**EXERCISE OBJECTIVE**
In the records below, find the line with "User: What does G to S at position H:107 do?", then copy each line exactly until you have copied the line with "L to T at H:55, near V25, I27 and T47.". Leave any picture out.

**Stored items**

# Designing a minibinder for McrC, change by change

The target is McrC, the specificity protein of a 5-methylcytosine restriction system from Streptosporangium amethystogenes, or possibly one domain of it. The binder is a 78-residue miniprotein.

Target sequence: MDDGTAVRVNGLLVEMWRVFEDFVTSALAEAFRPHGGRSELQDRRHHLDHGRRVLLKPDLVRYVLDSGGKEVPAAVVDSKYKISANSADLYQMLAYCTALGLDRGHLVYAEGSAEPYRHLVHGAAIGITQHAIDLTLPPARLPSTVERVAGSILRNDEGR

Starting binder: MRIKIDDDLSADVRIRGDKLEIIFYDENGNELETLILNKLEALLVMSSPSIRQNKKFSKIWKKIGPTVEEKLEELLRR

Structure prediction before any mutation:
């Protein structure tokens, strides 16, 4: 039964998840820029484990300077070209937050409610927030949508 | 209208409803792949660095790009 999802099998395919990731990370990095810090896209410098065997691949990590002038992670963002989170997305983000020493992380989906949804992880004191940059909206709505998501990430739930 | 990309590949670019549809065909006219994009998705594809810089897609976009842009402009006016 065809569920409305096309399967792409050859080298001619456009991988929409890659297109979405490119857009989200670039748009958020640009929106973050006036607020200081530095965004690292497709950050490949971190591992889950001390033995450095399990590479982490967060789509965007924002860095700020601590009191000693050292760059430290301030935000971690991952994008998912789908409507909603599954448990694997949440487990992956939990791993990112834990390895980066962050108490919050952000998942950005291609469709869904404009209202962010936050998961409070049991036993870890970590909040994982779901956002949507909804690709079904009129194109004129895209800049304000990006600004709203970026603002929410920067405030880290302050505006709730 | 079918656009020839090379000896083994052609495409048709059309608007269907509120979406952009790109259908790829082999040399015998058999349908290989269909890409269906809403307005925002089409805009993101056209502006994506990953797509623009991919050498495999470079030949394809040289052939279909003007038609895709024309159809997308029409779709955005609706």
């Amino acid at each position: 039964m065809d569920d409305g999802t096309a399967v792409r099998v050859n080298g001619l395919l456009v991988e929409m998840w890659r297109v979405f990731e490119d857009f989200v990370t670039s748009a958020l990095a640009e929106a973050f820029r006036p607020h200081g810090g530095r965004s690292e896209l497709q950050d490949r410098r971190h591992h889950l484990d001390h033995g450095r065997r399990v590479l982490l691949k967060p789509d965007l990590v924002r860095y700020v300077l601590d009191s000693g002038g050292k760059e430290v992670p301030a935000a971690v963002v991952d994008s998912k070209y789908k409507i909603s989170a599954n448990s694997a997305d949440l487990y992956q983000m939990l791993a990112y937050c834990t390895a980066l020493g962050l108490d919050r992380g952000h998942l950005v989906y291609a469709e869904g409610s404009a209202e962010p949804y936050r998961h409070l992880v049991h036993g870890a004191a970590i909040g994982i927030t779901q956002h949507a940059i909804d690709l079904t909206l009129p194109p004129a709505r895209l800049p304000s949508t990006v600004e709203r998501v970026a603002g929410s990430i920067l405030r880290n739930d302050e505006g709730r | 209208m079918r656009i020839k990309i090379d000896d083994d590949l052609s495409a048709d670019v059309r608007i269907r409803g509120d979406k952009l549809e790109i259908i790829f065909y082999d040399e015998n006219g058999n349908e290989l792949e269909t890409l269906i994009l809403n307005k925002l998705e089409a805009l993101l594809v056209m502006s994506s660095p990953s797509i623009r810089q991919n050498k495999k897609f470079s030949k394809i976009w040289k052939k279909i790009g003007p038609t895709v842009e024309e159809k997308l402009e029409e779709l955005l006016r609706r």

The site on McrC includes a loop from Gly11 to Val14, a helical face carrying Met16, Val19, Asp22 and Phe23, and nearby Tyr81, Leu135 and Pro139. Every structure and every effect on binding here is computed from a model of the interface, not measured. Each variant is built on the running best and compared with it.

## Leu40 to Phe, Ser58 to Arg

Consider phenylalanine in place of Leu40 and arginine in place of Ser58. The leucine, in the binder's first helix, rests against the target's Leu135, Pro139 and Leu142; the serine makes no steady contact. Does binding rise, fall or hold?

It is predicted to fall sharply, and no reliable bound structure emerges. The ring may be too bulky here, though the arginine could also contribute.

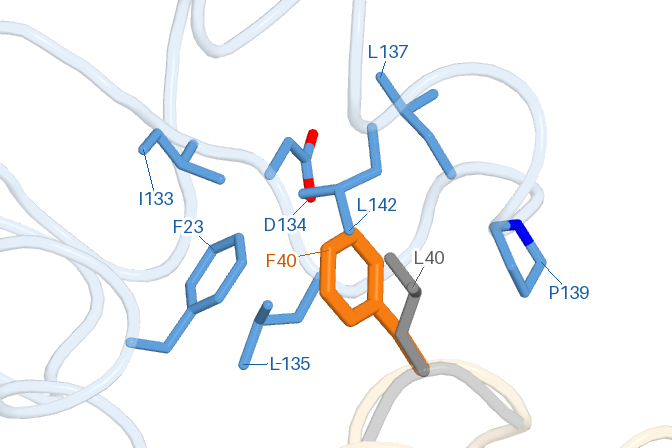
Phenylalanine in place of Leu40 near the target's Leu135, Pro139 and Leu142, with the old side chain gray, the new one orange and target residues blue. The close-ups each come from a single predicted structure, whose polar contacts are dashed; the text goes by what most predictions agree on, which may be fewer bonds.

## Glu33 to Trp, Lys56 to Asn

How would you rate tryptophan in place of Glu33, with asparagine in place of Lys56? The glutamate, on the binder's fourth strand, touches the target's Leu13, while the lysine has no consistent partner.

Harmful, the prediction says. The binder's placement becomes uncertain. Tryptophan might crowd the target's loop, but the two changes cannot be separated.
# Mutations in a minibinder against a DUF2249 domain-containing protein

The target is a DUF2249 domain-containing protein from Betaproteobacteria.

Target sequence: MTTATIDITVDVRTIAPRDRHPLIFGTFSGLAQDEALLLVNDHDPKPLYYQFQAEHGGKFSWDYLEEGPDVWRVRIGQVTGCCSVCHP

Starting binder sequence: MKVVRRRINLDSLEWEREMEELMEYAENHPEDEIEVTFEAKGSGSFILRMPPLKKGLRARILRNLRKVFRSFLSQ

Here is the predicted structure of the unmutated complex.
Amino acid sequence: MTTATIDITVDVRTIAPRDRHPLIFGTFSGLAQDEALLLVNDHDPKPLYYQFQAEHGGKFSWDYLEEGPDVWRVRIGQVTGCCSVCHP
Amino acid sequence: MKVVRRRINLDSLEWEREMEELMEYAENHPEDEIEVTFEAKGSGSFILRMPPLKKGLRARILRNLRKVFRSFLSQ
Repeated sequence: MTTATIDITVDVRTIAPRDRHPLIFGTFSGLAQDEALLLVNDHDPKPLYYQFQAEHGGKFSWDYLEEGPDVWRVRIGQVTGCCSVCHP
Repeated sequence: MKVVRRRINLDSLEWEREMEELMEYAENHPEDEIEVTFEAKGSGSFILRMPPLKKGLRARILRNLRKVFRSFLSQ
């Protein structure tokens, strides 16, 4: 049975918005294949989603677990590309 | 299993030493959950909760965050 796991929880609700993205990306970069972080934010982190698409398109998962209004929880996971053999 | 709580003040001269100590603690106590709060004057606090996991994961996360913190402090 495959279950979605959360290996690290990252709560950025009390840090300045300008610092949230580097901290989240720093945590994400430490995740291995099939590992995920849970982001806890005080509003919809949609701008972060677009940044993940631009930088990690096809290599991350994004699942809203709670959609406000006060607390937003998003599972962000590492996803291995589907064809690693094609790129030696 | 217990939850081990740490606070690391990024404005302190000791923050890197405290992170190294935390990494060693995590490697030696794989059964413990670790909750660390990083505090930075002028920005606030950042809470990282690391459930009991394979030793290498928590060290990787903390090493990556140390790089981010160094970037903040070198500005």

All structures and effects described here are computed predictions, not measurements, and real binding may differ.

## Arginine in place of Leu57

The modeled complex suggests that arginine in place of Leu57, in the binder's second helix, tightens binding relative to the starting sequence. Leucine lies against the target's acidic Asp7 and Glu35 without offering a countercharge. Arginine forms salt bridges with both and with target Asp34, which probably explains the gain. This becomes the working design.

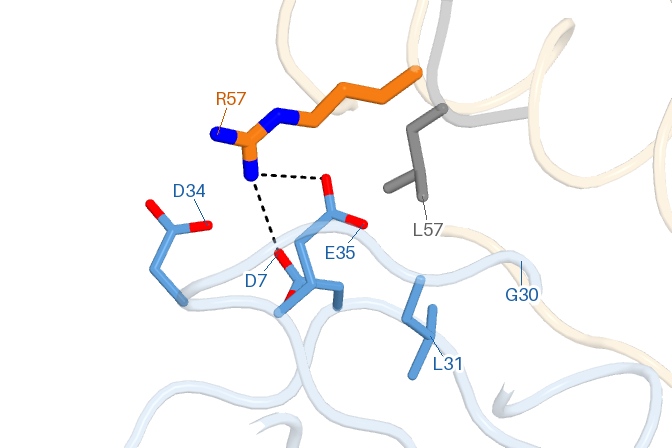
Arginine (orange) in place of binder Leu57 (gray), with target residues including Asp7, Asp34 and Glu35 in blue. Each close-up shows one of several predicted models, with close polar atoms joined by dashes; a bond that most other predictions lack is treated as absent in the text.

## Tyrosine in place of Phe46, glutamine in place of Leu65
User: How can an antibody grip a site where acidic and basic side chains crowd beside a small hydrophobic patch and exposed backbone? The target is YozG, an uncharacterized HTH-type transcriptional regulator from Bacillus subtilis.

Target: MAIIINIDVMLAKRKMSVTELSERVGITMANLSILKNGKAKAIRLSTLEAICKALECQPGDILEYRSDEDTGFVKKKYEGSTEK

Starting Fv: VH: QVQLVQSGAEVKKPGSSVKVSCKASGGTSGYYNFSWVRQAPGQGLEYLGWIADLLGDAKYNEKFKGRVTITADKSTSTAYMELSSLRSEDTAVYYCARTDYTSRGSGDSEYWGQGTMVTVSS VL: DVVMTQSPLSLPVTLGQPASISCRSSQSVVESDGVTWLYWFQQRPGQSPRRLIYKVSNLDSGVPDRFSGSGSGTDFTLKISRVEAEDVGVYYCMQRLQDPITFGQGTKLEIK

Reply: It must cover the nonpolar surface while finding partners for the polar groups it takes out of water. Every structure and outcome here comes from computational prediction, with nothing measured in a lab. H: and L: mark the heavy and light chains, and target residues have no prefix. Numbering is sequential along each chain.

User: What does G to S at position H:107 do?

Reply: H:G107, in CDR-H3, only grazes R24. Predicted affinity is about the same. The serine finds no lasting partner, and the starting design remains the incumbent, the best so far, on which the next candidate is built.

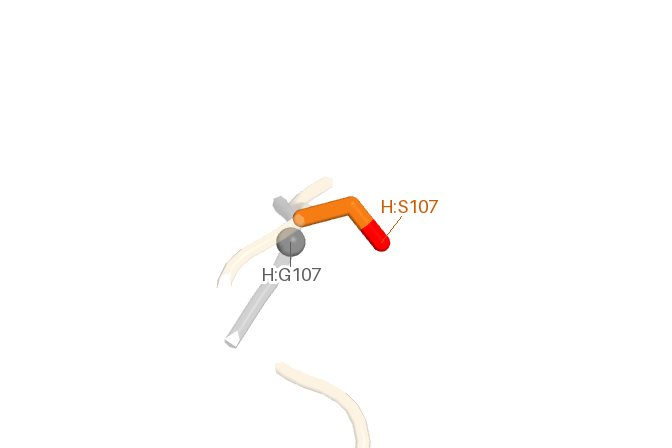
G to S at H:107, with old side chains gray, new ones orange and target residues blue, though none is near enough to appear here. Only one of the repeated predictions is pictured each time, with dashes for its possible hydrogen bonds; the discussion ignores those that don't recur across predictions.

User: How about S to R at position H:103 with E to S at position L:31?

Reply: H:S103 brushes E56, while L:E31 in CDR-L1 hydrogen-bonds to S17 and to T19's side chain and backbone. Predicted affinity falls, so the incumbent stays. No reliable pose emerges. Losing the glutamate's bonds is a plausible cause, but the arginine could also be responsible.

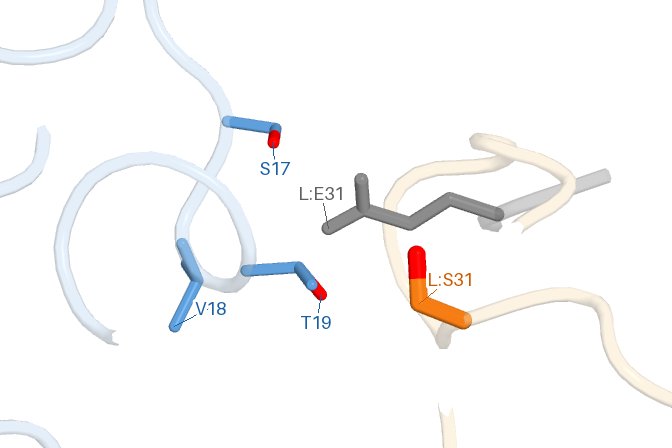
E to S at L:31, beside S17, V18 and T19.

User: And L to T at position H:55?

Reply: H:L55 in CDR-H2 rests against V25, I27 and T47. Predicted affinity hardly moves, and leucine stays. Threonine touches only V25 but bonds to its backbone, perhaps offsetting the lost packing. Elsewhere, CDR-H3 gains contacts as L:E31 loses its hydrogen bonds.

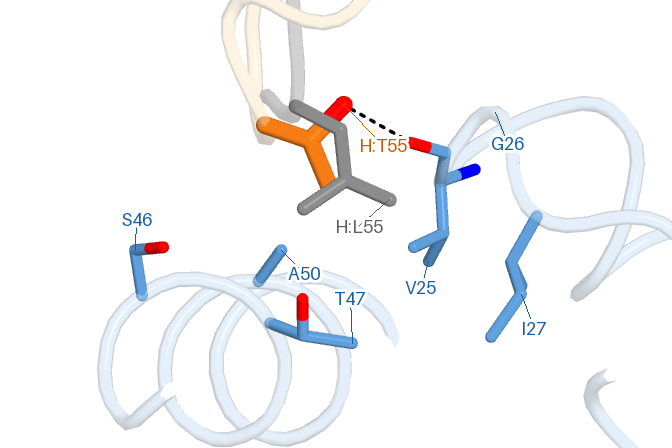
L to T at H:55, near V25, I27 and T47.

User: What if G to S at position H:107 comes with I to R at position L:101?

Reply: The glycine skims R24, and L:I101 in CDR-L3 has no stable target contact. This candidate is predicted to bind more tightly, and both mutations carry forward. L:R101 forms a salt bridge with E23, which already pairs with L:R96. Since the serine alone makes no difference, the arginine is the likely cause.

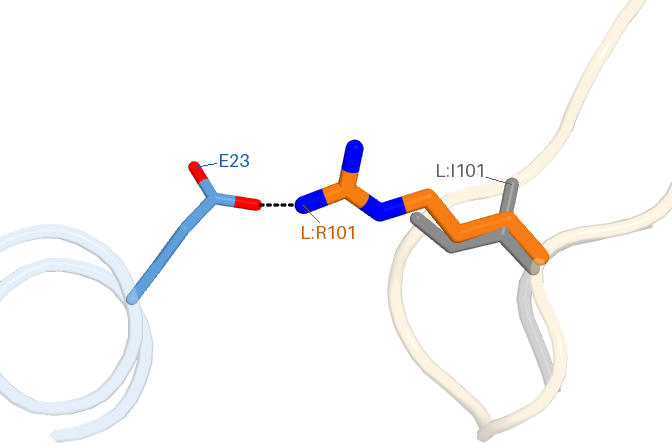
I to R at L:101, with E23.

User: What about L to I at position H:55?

**ANSWER TO THIS PROBLEM**
User: What does G to S at position H:107 do?

Reply: H:G107, in CDR-H3, only grazes R24. Predicted affinity is about the same. The serine finds no lasting partner, and the starting design remains the incumbent, the best so far, on which the next candidate is built.

G to S at H:107, with old side chains gray, new ones orange and target residues blue, though none is near enough to appear here. Only one of the repeated predictions is pictured each time, with dashes for its possible hydrogen bonds; the discussion ignores those that don't recur across predictions.

User: How about S to R at position H:103 with E to S at position L:31?

Reply: H:S103 brushes E56, while L:E31 in CDR-L1 hydrogen-bonds to S17 and to T19's side chain and backbone. Predicted affinity falls, so the incumbent stays. No reliable pose emerges. Losing the glutamate's bonds is a plausible cause, but the arginine could also be responsible.

E to S at L:31, beside S17, V18 and T19.

User: And L to T at position H:55?

Reply: H:L55 in CDR-H2 rests against V25, I27 and T47. Predicted affinity hardly moves, and leucine stays. Threonine touches only V25 but bonds to its backbone, perhaps offsetting the lost packing. Elsewhere, CDR-H3 gains contacts as L:E31 loses its hydrogen bonds.

L to T at H:55, near V25, I27 and T47.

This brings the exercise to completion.